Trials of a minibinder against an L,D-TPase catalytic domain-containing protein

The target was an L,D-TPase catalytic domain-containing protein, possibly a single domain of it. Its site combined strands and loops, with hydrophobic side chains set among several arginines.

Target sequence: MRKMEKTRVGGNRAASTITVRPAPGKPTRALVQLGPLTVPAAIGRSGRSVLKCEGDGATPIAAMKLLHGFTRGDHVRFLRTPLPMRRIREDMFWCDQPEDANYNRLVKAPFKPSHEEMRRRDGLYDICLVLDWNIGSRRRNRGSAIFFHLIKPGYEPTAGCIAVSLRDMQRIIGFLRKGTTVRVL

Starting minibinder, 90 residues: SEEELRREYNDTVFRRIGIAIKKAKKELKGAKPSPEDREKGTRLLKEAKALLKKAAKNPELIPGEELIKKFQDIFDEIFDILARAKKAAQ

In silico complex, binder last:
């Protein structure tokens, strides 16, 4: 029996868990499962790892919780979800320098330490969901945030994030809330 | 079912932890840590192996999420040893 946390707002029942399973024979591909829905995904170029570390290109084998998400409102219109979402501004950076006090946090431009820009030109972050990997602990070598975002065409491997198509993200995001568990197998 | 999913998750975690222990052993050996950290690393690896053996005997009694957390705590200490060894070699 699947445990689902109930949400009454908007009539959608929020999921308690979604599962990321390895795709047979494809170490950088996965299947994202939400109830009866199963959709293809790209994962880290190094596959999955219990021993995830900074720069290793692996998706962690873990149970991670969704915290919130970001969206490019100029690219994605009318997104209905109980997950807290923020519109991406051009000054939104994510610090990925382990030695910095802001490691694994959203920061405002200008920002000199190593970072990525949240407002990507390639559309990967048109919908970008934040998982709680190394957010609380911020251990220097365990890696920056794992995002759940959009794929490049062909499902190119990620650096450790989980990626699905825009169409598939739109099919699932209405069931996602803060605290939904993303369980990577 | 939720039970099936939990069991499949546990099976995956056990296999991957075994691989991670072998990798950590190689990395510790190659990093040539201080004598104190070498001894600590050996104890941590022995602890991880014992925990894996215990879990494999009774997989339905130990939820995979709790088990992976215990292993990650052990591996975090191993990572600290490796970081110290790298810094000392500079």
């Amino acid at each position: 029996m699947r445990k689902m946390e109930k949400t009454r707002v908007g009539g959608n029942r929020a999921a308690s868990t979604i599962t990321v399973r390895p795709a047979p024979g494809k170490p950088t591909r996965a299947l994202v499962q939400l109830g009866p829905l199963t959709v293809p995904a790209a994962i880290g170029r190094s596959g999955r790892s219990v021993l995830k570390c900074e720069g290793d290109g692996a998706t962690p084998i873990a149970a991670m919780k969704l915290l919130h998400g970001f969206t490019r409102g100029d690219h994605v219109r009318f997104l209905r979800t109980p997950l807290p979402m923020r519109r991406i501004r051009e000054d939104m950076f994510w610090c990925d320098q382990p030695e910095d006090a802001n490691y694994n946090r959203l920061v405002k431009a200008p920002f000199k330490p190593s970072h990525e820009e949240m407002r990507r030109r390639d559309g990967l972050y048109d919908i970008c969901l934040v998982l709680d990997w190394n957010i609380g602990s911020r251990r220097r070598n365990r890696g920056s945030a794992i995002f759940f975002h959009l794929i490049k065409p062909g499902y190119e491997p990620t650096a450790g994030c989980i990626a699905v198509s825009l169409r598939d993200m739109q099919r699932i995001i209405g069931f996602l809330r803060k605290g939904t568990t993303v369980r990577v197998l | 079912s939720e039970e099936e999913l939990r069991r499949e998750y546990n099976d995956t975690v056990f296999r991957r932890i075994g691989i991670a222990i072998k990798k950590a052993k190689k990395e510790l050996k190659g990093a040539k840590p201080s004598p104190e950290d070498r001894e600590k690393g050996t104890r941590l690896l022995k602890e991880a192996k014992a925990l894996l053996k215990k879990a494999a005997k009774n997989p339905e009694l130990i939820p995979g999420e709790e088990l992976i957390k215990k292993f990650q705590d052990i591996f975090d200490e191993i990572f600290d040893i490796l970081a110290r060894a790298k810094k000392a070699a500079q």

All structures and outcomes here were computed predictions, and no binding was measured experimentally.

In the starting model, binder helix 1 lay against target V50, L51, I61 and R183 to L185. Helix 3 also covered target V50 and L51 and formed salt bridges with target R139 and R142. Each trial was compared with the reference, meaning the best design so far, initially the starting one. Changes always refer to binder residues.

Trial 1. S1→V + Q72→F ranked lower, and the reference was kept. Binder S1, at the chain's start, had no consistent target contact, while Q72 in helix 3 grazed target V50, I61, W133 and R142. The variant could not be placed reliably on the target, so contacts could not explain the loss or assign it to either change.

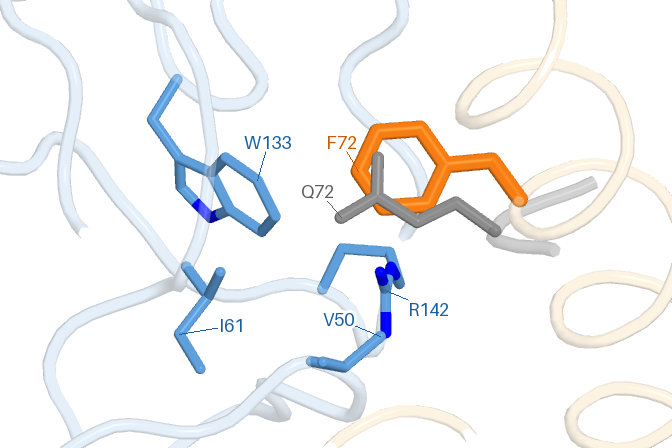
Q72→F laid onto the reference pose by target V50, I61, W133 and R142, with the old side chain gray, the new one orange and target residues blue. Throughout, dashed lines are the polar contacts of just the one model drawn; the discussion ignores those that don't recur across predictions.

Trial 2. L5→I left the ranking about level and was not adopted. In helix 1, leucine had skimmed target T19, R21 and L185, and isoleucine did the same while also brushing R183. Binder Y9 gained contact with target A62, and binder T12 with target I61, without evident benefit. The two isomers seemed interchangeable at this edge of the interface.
——————————
What you are asked to do: Search each line of the data above for "side", and copy the lines where it occurs.

Result below:
The target was an L,D-TPase catalytic domain-containing protein, possibly a single domain of it. Its site combined strands and loops, with hydrophobic side chains set among several arginines.
Q72→F laid onto the reference pose by target V50, I61, W133 and R142, with the old side chain gray, the new one orange and target residues blue. Throughout, dashed lines are the polar contacts of just the one model drawn; the discussion ignores those that don't recur across predictions.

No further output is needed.